**WHAT THE TASK REQUIRES**
Output each line of the data word for word, from the first through the line that holds "Structure prediction before", and leave off whatever follows.

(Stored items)
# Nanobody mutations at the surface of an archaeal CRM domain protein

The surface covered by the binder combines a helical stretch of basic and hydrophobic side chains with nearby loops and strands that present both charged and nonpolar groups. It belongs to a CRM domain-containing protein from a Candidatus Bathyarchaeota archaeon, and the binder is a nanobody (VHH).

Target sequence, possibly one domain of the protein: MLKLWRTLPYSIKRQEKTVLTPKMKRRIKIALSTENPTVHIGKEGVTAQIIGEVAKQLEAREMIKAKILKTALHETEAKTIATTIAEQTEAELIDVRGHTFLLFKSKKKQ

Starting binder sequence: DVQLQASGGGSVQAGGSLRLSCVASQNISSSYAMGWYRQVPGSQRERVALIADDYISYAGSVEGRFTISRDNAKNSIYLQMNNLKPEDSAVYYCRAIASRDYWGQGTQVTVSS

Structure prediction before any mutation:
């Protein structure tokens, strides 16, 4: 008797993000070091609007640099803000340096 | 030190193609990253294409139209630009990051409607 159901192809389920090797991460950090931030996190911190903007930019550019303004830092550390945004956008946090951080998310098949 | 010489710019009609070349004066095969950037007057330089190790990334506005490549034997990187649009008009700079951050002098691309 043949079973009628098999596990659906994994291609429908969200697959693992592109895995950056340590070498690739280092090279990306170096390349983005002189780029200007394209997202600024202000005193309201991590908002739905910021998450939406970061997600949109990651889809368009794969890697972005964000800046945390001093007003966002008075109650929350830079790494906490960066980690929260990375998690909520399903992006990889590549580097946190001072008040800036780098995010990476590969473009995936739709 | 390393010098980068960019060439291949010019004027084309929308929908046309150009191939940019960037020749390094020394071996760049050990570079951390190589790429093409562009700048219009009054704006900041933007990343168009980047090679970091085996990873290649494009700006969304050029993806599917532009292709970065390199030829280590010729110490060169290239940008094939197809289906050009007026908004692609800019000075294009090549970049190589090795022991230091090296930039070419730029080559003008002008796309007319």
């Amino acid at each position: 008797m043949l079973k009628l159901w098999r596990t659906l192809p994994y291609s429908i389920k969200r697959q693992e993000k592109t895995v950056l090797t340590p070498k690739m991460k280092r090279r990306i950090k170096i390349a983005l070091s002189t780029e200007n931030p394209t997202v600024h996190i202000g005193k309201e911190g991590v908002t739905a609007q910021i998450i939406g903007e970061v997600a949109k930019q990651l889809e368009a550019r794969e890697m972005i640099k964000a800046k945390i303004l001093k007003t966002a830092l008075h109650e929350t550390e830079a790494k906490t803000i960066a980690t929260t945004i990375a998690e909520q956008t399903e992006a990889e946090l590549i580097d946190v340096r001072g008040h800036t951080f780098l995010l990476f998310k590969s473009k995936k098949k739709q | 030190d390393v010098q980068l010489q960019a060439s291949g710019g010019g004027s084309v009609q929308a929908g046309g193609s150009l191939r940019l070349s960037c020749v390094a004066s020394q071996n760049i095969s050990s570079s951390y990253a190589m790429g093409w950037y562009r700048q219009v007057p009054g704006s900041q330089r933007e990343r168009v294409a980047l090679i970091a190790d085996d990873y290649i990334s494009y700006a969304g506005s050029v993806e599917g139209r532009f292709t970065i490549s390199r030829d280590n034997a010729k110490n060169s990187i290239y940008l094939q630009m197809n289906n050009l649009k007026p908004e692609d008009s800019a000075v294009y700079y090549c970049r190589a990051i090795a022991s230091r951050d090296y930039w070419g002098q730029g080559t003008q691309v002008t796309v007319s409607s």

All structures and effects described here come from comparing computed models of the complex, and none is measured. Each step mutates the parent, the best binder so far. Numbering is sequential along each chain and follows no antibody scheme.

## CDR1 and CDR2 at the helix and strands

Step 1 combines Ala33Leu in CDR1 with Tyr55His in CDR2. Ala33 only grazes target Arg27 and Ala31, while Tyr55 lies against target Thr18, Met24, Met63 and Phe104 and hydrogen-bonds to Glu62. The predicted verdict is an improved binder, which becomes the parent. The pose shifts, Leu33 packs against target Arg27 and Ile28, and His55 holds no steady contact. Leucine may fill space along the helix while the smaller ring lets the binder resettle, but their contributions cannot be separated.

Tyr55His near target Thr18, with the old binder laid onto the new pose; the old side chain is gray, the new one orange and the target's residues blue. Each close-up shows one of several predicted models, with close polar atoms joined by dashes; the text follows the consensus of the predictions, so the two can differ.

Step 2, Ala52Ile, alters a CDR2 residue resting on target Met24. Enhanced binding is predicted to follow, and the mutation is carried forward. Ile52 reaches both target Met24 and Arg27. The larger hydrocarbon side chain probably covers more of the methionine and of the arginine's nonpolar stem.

**YOUR SOLUTION**
# Nanobody mutations at the surface of an archaeal CRM domain protein

The surface covered by the binder combines a helical stretch of basic and hydrophobic side chains with nearby loops and strands that present both charged and nonpolar groups. It belongs to a CRM domain-containing protein from a Candidatus Bathyarchaeota archaeon, and the binder is a nanobody (VHH).

Target sequence, possibly one domain of the protein: MLKLWRTLPYSIKRQEKTVLTPKMKRRIKIALSTENPTVHIGKEGVTAQIIGEVAKQLEAREMIKAKILKTALHETEAKTIATTIAEQTEAELIDVRGHTFLLFKSKKKQ

Starting binder sequence: DVQLQASGGGSVQAGGSLRLSCVASQNISSSYAMGWYRQVPGSQRERVALIADDYISYAGSVEGRFTISRDNAKNSIYLQMNNLKPEDSAVYYCRAIASRDYWGQGTQVTVSS

Structure prediction before any mutation:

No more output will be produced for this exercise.